Sunday, June 01, 2003

The Winged Blog.

The Milwaukee Art Museum elders commissioned Spanish architect Santiago Calatrava to design a new building for them that would, among other things, attract people to come look at it. It worked exactly that way in my case. When I set out for Milwaukee last weekend, I had it in mind -- the museum with wings. "I want to see the new museum with wings," I said to Yuriko. "Don't worry, I don't plan to drag two kids around inside. I just want to see the outside."

(Probably the museum elders were thinking I'd buy a ticket and come on in, but if they want me to do that, they might consider setting up a spiffy monitored play area for Lilly, along the lines of the one Ikea has.)

Officially, the stories-tall wings are called "Brise Soleil" (Sunscreen), and they adorn the south addition to the museum, which is along the lakefront. Must sound more elegant in French than "Sunscreen," which most English-speakers are going to associate with SPF numbers.

It was worth driving 90 miles to see. When we went downtown to take a look at it, last Sunday afternoon, the area was lightly populated but not eerily vacant as some downtowns become on Sunday. There are a couple of good perches from which to contemplate the Brise Soleil: from a raised plaza (parking underneath) directly across Lincoln Memorial Drive, which is connected to the museum by a stylish pedestrian bridge, for one; or from the War Memorial building to the north, a view that has the advantage of excluding that '50s vintage memorial building, which may be noble in sentiment but is ugly. Either way, the new museum is framed by the blues of Lake Michigan, and the full expanse of the ornamental wings is clearly visible.
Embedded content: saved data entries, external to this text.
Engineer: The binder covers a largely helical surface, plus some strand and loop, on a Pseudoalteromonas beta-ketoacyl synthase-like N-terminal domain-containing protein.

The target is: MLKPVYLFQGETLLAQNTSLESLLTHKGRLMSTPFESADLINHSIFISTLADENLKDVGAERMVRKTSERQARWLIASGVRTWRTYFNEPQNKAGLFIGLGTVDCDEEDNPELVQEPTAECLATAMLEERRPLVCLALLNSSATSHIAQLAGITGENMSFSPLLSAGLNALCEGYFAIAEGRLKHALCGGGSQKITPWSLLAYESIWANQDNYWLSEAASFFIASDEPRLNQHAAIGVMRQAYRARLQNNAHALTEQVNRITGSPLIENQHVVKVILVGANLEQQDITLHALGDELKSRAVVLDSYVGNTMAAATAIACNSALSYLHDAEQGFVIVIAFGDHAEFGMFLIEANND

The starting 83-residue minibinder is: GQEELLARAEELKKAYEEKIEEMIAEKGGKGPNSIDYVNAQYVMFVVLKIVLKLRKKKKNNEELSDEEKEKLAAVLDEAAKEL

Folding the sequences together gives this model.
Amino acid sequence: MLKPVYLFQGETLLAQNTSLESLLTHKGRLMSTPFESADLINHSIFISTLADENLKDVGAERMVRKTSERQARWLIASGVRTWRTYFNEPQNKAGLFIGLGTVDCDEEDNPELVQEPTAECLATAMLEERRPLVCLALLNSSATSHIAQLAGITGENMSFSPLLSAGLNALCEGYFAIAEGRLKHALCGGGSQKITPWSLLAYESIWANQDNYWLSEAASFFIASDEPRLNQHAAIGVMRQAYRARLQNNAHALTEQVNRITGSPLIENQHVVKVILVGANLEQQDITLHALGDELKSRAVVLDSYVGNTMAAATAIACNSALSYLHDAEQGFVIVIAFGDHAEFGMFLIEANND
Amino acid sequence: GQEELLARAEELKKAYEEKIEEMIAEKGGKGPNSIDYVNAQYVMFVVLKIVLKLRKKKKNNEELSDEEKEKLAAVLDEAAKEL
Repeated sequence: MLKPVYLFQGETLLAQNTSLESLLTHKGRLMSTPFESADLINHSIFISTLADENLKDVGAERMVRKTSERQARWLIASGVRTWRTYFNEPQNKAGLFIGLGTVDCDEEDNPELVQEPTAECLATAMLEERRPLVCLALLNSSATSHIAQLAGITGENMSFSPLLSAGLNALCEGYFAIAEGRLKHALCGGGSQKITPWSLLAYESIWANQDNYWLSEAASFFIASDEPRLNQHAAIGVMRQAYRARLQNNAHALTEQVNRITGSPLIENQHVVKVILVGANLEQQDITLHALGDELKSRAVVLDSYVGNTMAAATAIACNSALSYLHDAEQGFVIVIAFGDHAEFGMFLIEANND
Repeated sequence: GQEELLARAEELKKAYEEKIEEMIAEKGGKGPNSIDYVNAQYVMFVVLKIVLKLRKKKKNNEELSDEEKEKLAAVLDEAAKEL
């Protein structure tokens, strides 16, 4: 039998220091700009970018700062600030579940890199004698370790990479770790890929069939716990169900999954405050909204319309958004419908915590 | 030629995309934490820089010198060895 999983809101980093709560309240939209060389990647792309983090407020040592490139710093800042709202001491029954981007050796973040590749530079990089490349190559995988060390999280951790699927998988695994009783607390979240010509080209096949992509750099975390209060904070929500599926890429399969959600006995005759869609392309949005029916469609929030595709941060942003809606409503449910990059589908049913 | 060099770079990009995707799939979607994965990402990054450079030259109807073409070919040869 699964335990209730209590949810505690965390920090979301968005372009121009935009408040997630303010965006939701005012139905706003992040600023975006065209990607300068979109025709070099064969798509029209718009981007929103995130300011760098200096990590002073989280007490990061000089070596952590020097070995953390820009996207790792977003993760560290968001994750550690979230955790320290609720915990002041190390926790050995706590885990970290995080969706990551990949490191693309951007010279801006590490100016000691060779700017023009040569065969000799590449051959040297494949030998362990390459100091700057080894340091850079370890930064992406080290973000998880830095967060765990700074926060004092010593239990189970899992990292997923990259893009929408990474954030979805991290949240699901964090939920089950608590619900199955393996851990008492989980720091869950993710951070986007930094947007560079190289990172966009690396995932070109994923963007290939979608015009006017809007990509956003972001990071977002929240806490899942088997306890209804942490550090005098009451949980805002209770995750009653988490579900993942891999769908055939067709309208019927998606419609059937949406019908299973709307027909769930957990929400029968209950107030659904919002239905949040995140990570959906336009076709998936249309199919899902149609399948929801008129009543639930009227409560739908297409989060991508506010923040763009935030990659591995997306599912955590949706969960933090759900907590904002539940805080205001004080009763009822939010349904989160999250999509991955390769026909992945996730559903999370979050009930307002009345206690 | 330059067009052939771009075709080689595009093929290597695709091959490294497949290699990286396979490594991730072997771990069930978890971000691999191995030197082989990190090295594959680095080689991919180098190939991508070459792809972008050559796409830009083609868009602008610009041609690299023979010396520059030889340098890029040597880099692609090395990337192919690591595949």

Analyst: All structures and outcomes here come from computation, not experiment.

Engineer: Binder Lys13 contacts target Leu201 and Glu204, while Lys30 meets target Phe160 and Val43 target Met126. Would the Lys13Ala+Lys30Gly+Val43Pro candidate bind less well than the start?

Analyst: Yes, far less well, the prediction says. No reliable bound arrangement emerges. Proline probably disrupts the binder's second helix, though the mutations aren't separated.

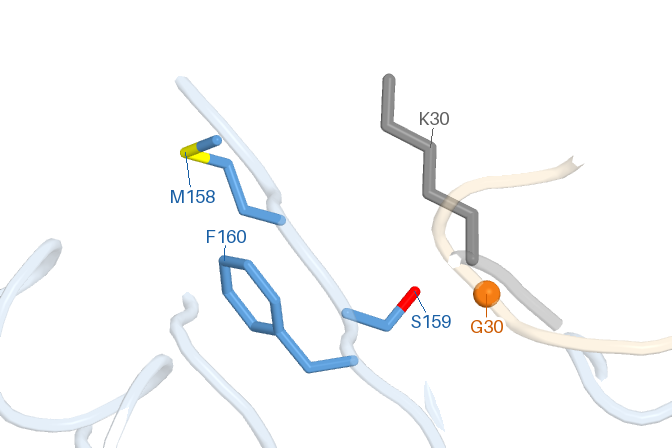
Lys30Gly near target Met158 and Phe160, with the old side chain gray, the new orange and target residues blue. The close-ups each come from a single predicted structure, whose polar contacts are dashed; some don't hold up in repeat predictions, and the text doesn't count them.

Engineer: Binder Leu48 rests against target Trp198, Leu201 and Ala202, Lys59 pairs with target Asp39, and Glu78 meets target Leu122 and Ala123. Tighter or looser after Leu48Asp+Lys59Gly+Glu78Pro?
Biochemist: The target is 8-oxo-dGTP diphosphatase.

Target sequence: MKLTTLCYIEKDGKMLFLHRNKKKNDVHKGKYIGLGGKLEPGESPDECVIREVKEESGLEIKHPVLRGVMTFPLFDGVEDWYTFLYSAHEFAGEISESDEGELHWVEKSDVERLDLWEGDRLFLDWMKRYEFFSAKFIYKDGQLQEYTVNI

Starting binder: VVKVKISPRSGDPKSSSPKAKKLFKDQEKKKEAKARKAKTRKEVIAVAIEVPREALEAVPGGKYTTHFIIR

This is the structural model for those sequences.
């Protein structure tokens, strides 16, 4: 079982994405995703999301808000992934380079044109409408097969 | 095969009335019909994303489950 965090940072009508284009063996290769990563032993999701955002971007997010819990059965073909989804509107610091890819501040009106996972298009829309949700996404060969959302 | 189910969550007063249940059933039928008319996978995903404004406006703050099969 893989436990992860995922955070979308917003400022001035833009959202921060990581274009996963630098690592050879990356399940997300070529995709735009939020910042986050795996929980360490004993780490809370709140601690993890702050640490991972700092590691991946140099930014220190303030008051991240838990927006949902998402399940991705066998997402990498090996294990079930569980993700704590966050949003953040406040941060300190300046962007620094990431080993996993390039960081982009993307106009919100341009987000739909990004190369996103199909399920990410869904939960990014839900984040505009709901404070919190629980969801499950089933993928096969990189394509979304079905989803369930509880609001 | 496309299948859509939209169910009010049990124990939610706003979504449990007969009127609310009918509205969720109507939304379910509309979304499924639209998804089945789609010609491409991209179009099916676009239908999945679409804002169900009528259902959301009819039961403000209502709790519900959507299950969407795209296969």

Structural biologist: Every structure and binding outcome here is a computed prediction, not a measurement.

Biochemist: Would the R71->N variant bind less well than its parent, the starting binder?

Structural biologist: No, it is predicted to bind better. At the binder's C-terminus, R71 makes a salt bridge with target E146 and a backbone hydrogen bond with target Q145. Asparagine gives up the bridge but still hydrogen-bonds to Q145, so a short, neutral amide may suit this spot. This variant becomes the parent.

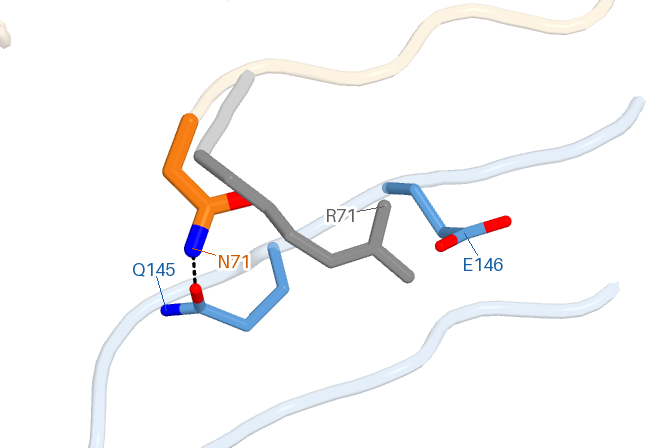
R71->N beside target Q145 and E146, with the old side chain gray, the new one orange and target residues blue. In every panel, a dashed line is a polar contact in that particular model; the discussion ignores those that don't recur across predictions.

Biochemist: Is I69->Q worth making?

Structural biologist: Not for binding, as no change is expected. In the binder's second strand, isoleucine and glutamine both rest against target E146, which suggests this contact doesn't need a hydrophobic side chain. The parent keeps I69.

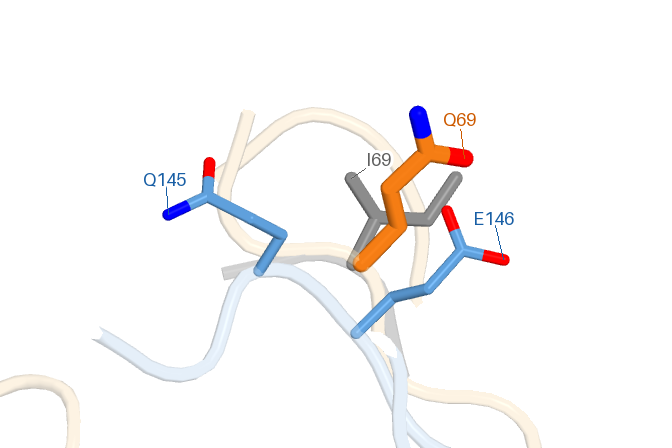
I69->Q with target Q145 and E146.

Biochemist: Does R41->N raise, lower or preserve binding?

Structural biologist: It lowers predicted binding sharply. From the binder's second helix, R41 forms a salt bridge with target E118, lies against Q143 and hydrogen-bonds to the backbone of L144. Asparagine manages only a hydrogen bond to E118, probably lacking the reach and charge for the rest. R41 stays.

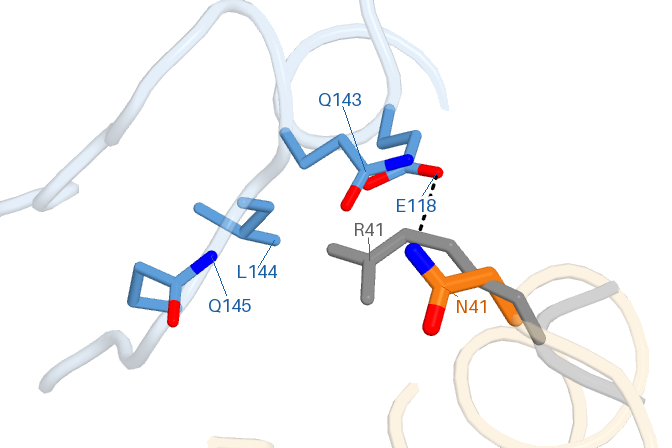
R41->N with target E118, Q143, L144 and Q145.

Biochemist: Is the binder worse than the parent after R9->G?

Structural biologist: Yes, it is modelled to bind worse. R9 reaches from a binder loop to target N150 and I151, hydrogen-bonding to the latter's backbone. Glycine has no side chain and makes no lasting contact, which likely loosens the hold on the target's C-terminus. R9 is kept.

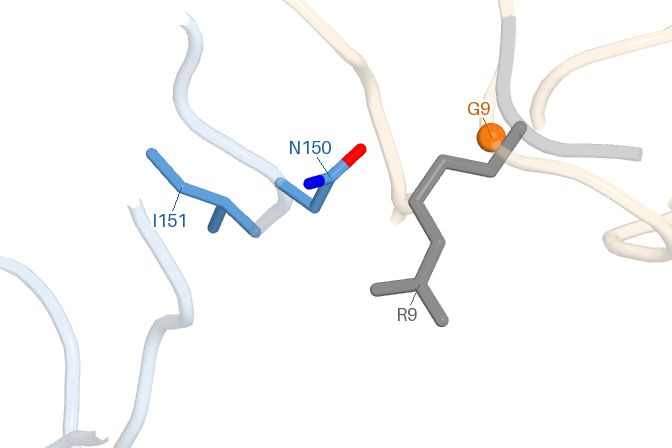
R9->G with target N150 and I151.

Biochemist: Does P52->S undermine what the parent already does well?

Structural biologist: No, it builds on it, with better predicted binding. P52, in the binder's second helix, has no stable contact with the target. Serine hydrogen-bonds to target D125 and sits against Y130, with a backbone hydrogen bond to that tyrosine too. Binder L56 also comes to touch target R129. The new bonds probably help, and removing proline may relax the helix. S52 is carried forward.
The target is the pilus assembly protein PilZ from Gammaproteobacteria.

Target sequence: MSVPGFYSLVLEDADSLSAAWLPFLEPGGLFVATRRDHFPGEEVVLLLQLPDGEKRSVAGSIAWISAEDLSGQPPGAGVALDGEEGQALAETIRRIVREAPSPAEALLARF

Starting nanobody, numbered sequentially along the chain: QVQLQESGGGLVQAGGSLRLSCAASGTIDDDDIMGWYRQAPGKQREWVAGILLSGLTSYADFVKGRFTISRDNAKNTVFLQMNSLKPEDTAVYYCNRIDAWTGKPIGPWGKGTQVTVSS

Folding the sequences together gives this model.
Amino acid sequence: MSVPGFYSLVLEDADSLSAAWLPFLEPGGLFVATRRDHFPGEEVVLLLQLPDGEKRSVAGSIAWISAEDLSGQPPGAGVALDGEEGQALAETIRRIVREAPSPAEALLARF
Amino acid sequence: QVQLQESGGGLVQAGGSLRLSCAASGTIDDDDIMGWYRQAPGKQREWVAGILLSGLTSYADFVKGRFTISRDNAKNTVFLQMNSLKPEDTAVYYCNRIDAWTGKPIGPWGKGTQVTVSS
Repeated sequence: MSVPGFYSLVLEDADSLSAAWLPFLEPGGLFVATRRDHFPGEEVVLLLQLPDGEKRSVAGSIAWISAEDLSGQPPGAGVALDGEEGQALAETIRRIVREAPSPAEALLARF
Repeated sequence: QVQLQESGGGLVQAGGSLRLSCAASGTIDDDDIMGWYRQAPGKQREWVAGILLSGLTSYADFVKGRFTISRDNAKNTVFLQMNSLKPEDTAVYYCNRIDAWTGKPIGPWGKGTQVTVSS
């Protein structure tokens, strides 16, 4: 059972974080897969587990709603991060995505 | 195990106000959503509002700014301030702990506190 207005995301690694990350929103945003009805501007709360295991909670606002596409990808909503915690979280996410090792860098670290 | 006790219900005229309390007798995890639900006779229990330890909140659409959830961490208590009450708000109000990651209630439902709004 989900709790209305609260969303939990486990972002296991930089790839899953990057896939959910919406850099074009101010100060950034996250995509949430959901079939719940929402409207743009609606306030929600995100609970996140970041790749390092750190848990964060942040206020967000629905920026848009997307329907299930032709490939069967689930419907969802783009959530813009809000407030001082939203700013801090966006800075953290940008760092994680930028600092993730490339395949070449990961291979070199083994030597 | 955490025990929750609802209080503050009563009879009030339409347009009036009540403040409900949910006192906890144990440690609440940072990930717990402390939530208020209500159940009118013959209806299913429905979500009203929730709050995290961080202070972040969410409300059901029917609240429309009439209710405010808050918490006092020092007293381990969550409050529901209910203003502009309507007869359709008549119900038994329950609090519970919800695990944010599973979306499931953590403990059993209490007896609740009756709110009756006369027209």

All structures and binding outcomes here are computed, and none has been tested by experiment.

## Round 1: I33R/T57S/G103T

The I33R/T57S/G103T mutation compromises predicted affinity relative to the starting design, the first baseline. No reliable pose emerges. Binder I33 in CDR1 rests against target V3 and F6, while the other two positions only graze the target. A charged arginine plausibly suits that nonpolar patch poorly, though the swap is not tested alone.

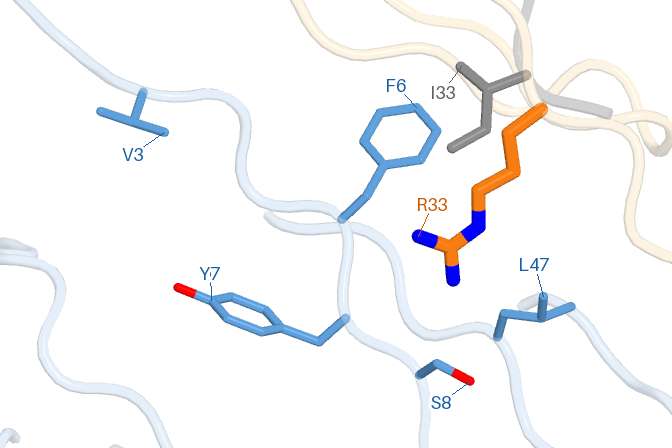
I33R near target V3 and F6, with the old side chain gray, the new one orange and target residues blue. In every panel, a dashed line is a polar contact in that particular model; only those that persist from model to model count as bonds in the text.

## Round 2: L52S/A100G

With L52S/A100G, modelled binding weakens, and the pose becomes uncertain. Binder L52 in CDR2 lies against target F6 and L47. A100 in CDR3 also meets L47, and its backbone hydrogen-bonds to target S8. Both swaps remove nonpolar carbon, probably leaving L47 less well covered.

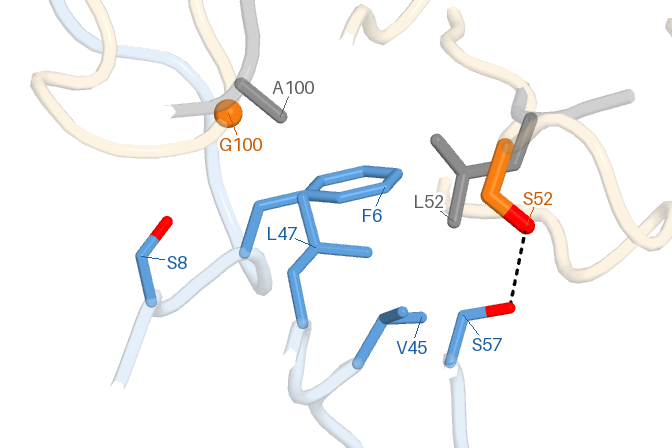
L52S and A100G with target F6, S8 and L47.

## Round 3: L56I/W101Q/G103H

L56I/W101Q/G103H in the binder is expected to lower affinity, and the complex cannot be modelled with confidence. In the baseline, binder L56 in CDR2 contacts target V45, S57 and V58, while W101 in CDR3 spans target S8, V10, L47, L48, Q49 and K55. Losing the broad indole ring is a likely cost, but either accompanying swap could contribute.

When the museum closed at 5 p.m., so did the wings. Yuriko saw it. I was en route to our car and back to fetch the forgotten camera. When I got back, I looked at the structure and thought, something's different. The wings had closed up something like the way butterflies' wings do, with both of them pointing more or less straight back. I wish I had seen them move, but seeing them in a changed position so suddenly was almost as remarkable. Yuriko said they made a gradual, but perceptible, motion.